Em 2017 comemora 40 anos de intervenção.
Numa cidade em que as intervenções livres dos cidadãos foram, durante anos, ignoradas, hostilizadas ou mesmo reprimidas, a ASPA, contra ventos e marés, sempre demonstrou, no terreno, que é verdadeiramente uma instituição de utilidade pública.
Numa época em que poucos perseguem utopias, não queremos descrer da presente e desistir do futuro, porque acreditamos que a cidade ideal, "sem muros nem ameias", ainda é possível.
DEZEMBRO DE 2013
O novo executivo municipal suspende o PDM na área da ZEP das Sete Fontes.
Foi dado o 1º passo e há, finalmente, a esperança para o Monumento Nacional.

JUNHO DE 2015
O PDM aprovado na Assembleia Municipal de Braga prevê área de construção em ZEP do Monumento Nacional.
Novamente um futuro incerto para o Complexo das Sete Fontes?!

MARÇO de 2016
Publicada a Declaração nº16/2016, de 3 de março, que revoga o despacho que aprovou a constituição de faixa de reserva "non aedificandi" para o lanço da EN 103-Variante de Gualtar, entre o Nó do Hospital e o Nó Norte (Nó do Fojo).
É o fim da variante que atravessaria o Complexo das Sete Fontes e tanto preocupava os defensores do Monumento Nacional.

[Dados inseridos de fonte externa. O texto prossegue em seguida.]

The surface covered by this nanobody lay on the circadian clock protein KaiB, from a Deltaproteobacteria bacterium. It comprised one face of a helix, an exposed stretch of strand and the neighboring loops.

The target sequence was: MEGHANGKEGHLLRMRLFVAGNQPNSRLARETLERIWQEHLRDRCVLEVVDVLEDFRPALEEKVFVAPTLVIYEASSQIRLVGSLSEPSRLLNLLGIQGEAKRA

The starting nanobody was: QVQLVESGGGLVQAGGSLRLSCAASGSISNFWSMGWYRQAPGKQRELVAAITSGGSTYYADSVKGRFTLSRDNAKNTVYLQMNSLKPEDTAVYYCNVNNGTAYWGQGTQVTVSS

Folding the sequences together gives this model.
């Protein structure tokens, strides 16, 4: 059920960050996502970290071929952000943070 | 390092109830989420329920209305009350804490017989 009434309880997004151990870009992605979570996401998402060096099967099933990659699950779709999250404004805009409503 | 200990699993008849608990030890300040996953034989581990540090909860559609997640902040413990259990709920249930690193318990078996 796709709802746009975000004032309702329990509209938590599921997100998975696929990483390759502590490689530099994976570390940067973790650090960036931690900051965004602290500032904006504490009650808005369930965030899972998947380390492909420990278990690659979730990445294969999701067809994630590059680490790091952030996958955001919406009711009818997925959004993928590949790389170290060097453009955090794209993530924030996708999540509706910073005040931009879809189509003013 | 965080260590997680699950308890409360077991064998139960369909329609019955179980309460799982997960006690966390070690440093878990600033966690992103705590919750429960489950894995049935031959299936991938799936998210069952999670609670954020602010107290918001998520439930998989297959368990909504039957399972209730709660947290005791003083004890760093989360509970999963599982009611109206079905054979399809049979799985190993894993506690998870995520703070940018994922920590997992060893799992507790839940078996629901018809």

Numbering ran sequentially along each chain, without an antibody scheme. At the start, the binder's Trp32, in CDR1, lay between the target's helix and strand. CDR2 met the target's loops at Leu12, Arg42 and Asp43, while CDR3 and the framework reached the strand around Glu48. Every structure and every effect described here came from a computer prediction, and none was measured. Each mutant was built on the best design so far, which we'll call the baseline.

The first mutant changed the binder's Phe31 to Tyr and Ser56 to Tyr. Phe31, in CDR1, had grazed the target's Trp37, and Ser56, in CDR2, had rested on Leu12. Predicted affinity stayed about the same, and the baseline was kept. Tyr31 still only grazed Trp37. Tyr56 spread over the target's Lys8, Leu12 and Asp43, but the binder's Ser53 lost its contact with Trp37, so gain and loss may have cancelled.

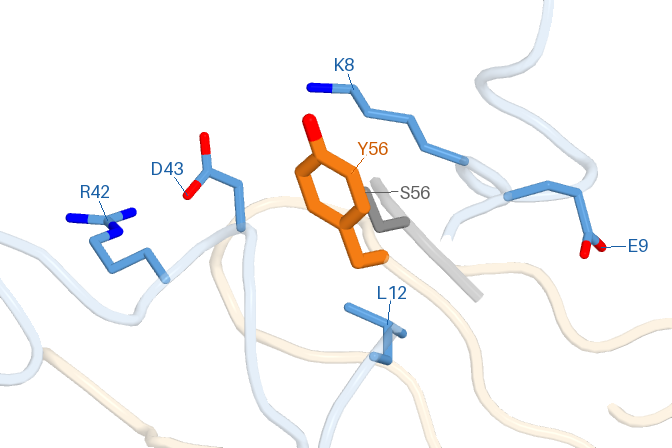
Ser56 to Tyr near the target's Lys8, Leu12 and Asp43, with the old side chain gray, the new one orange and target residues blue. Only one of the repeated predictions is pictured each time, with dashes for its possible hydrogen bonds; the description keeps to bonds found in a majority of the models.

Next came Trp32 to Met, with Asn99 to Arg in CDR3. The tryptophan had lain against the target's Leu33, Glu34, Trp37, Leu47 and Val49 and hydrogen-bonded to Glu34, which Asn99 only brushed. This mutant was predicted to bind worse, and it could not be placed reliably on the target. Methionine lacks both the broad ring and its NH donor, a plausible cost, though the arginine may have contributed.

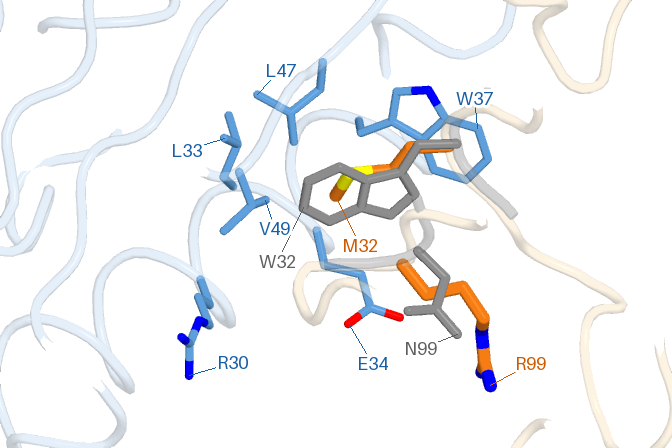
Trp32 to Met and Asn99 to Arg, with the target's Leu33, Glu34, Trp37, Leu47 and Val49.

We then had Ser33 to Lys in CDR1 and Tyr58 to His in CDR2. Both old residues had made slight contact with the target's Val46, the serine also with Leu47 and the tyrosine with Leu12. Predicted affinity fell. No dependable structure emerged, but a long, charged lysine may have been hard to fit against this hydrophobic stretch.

segunda-feira, 10 de dezembro de 2012

"CONVERSAS SOBRE IMAGENS DE BRAGA" - 1ª sessão

Sendo Braga uma cidade com séculos de existência e com um passado tão rico, a imagem mais antiga que foi possível interpretar nesta 1ª sessão de "Conversas sobre a imagem de Braga" foi uma página do Tombo do Cabido, um documento que refere as ruas da cidade de então, datável do último terço do séc. XIV, escrito em português e em letra gótica. Foi mostrado o primeiro fólio, onde se referem os limites da Rua do Souto e alguns moradores. 
Numa apresentação serena, entre amigos de longa data e outros curiosos sobre a história de Braga, Eduardo Pires de Oliveira centrou-se em três imagens que nos levaram a um passado longínquo, até aos finais do séc. XVII - mapa de Braunio, imagens da "Sé velha" existentes em pedra na capela de S. Lourenço da Ordem e em latão na porta principal da Sé, e o mapa de 1693 (?).
As Mínias, publicadas pela ASPA, e a revista Fórum, da responsabilidade do Conselho Cultural da Universidade do Minho ou a Bracara Augusta, da Câmara Municipal, foram dadas como exemplo de publicações onde os mais curiosos podem encontrar estudo sobre Braga e o seu passado.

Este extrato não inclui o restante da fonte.